Menjadi anak perempuan pertama sedikit banyak memberiku tanggung jawab untuk memenuhi ekspektasi dari lingkungan domestik dan sosial. Bagaimana menjadi seseorang yang mampu berperan ganda dan memiliki pencapaian agar layak menjadi contoh. Dan aku rasa, aku tidak sendirian.
Aku dan mungkin saja, anak-anak lain dari generasiku di masa kecil hampir tidak penah mendengar orang dewasa mengarahkan kita untuk memahami dan menerima diri kita sendiri. Padahal pengetahuan tersebut ternyata tidak didapatkan otomatis sejak lahir. Sementara sistem pendidikan di sekolah juga cenderung membentuk kita menjadi serupa, kita dibimbing untuk memiliki kemampuan dan kepandaian yang sama, mengasah kemampuan dan karakter individual tidak menjadi prioritas untuk dikembangkan. Hal ini bukan sepenuhnya kesalahan generasi yang lebih dulu datang, karena generasi sebelumnya juga telah membuka banyak jalan dan membangun jembatan untuk generasi yang lebih muda. Yang terjadi adalah, pengetahuan dan kemanusiaan memang akan terus bergeser dan berkembang. Memiliki hati dan pikiran terbuka untuk mencerna serta menyesuaikan diri dengan perubahan yang terus terjadi sangatlah perlu.
Sama seperti semua pengetahuan yang ada di bumi, pengetahuan akan diri sendiri juga mesti dipelajari. Pengetahuan tersebut mesti dimulai dengan keputusan ingin belajar. Mengumpulkan materi, mencatat, mengerjakan pekerjaan rumah, trial and error, dan melalui ujian. Metode persisnya bagaimana? Sayangnya tidak ada jawaban pasti akan hal ini. Kita sendiri yang harus mencari tahu cara terbaik untuk bisa lebih memahami dan mengenali diri kita. Tanpa kesadaran untuk memahami dan mengenali diri, kita hanya akan terombang-ambing di tengah hidup.

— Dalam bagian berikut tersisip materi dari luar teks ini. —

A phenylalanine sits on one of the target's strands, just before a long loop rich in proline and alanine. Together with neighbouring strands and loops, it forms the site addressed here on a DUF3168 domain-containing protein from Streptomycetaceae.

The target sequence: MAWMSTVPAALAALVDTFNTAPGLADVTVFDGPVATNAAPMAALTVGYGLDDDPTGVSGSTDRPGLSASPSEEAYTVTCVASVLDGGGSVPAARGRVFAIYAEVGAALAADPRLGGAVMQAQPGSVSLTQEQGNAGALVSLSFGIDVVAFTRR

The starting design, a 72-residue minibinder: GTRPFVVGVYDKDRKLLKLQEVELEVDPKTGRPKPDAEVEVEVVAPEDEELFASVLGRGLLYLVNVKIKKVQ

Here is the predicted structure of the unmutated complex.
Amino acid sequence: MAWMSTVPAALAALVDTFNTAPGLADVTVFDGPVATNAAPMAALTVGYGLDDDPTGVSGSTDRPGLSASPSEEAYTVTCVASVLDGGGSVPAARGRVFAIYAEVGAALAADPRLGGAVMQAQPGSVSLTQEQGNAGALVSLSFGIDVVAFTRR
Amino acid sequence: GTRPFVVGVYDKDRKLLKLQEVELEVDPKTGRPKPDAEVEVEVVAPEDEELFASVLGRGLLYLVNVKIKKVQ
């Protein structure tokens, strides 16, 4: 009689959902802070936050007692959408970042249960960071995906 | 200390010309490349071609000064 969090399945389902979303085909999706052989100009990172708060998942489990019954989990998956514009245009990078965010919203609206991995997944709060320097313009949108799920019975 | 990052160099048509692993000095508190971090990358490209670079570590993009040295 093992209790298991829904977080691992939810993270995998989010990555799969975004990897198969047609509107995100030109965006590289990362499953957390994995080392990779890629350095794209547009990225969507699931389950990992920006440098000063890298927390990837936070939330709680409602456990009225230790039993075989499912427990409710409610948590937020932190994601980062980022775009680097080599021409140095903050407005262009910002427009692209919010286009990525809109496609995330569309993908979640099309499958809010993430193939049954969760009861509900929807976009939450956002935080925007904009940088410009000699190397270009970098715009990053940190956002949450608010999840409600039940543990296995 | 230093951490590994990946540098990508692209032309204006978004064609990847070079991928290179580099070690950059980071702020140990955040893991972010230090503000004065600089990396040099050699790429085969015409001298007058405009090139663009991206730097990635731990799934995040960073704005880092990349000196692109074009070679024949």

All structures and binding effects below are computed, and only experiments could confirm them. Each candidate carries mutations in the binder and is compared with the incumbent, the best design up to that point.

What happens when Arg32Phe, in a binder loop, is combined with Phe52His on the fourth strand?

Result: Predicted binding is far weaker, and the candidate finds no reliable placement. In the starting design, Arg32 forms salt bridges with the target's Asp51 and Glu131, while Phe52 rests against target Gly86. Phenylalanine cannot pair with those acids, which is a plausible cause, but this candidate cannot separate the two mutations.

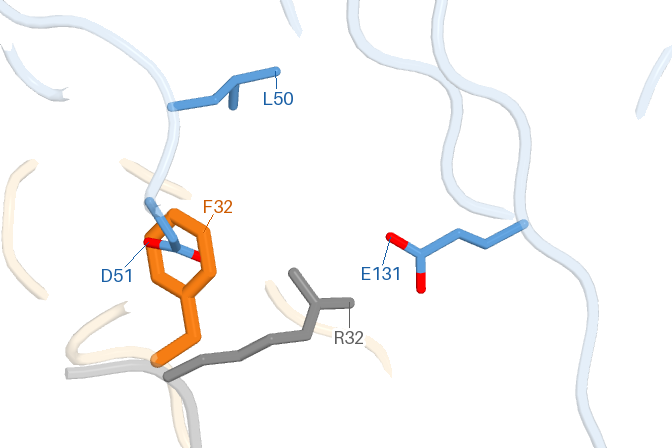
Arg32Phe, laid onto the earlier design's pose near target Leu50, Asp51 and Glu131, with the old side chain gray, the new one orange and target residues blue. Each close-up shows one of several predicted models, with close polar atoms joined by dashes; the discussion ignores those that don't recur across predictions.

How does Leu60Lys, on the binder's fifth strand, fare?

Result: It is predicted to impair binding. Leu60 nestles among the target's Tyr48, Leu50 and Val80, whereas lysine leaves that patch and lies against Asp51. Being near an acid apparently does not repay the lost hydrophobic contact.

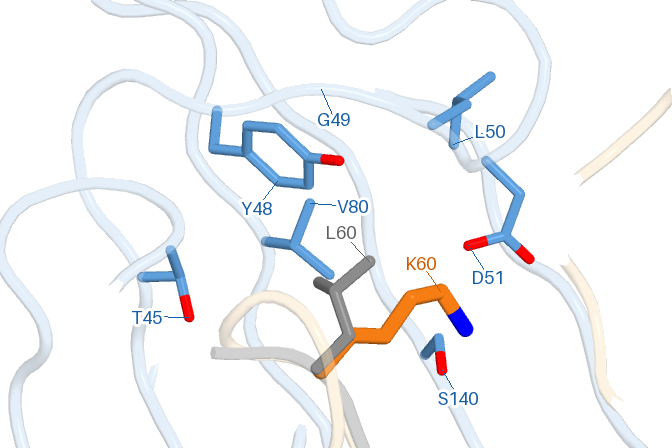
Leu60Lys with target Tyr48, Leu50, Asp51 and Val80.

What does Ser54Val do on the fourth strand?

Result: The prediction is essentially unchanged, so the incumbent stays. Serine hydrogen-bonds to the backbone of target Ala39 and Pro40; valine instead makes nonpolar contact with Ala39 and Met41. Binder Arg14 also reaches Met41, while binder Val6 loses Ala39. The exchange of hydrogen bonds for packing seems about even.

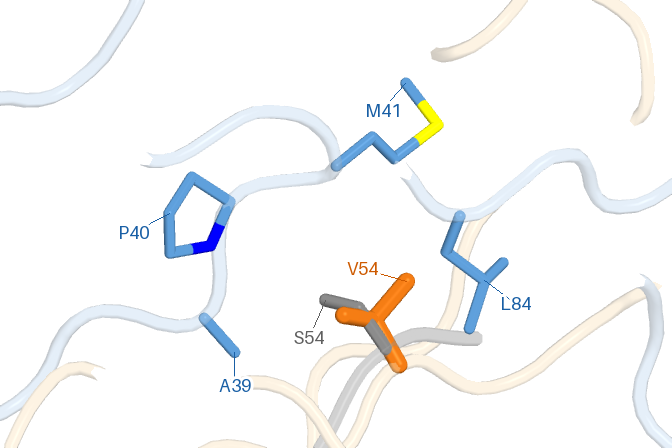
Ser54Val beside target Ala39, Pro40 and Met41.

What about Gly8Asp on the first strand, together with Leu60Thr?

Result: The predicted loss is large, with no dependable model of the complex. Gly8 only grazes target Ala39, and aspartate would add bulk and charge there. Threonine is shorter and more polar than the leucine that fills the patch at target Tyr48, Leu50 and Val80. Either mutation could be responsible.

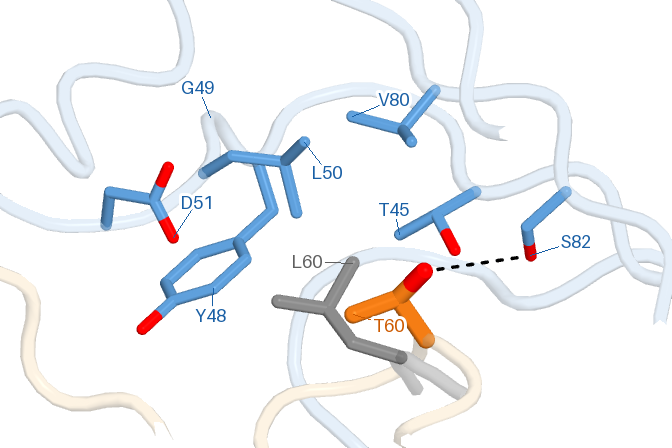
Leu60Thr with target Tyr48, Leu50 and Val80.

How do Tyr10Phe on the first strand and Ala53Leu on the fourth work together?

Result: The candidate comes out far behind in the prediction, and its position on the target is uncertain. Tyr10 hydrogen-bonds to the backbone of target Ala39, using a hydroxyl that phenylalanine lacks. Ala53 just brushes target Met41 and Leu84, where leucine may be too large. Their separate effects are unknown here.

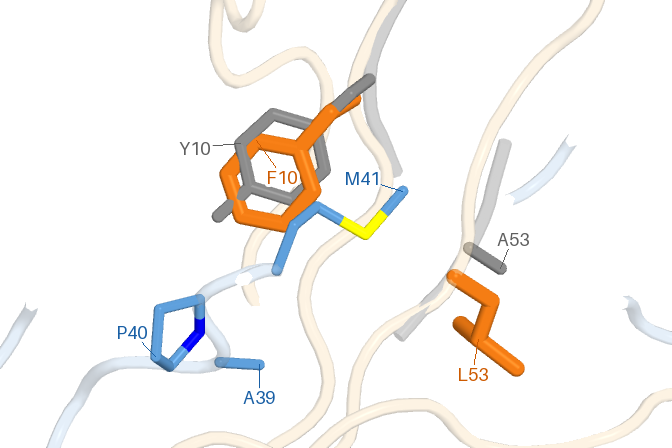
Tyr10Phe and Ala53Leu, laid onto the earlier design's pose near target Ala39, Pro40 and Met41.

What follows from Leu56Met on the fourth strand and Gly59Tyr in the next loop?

Sama seperti semua pengetahuan yang ada di bumi, pengetahuan akan diri sendiri juga mesti dipelajari. Pengetahuan tersebut mesti dimulai dengan keputusan ingin belajar. Mengumpulkan materi, mencatat, mengerjakan pekerjaan rumah, trial and error, dan melalui ujian.
Kalau prioritas hidupku disederhanakan, tujuanku saat ini adalah radical acceptance. Bagaimana aku bisa mengenali dan menerima aspek-aspek yang ada dalam diriku. Menerima masa lalu, masa kini, dan ketidakpastian masa depan dengan lapang. Memahami apa saja kebutuhan, kapasitas, batasan, kekurangan, dan kelebihan yang aku miliki. Memahami diri juga tidak lantas membuat hidup menjadi mudah dan tanpa masalah, karena hidup dirancang untuk penuh dinamika. Sedih-bahagia, naik-turun, marah-gembira, namun dengan pemahaman yang lebih baik pada diri sendiri, kita akan lebih mampu meregulasi segala kejadian berikut gejolak emosi yang datang.
Selain buku “In The Middle of Everything”, aku juga melakukan eksplorasi visual pada tema yang sama melalui karya-karya yang tengah dipamerkan di dia.lo.gue, Jakarta. Pameran ini bisa kamu kunjungi sampai tanggal 11 Juni 2023. Aku berharap teman-teman yang datang dapat menemukan kesenangan dan terpantik untuk ikut menemukan metode untuk akrab dengan diri sendiri di tengah hal-hal. Tidak harus dengan membuat karya, karena peran dan kontribusi semua orang berbeda-beda. Mulai berproses menemukan aktivitas yang memproduksi sesuatu alih-alih mengonsumsi akan memberimu ruang untuk akrab dan berdialog dengan diri sendiri, bisa dengan aktivitas berkebun, menjahit, menggambar, menulis dan masih banyak lagi.
Di tengah hal-hal temukan titik senangmu, tempat kamu bisa pulang dengan aman dan nyaman di situasi apapun.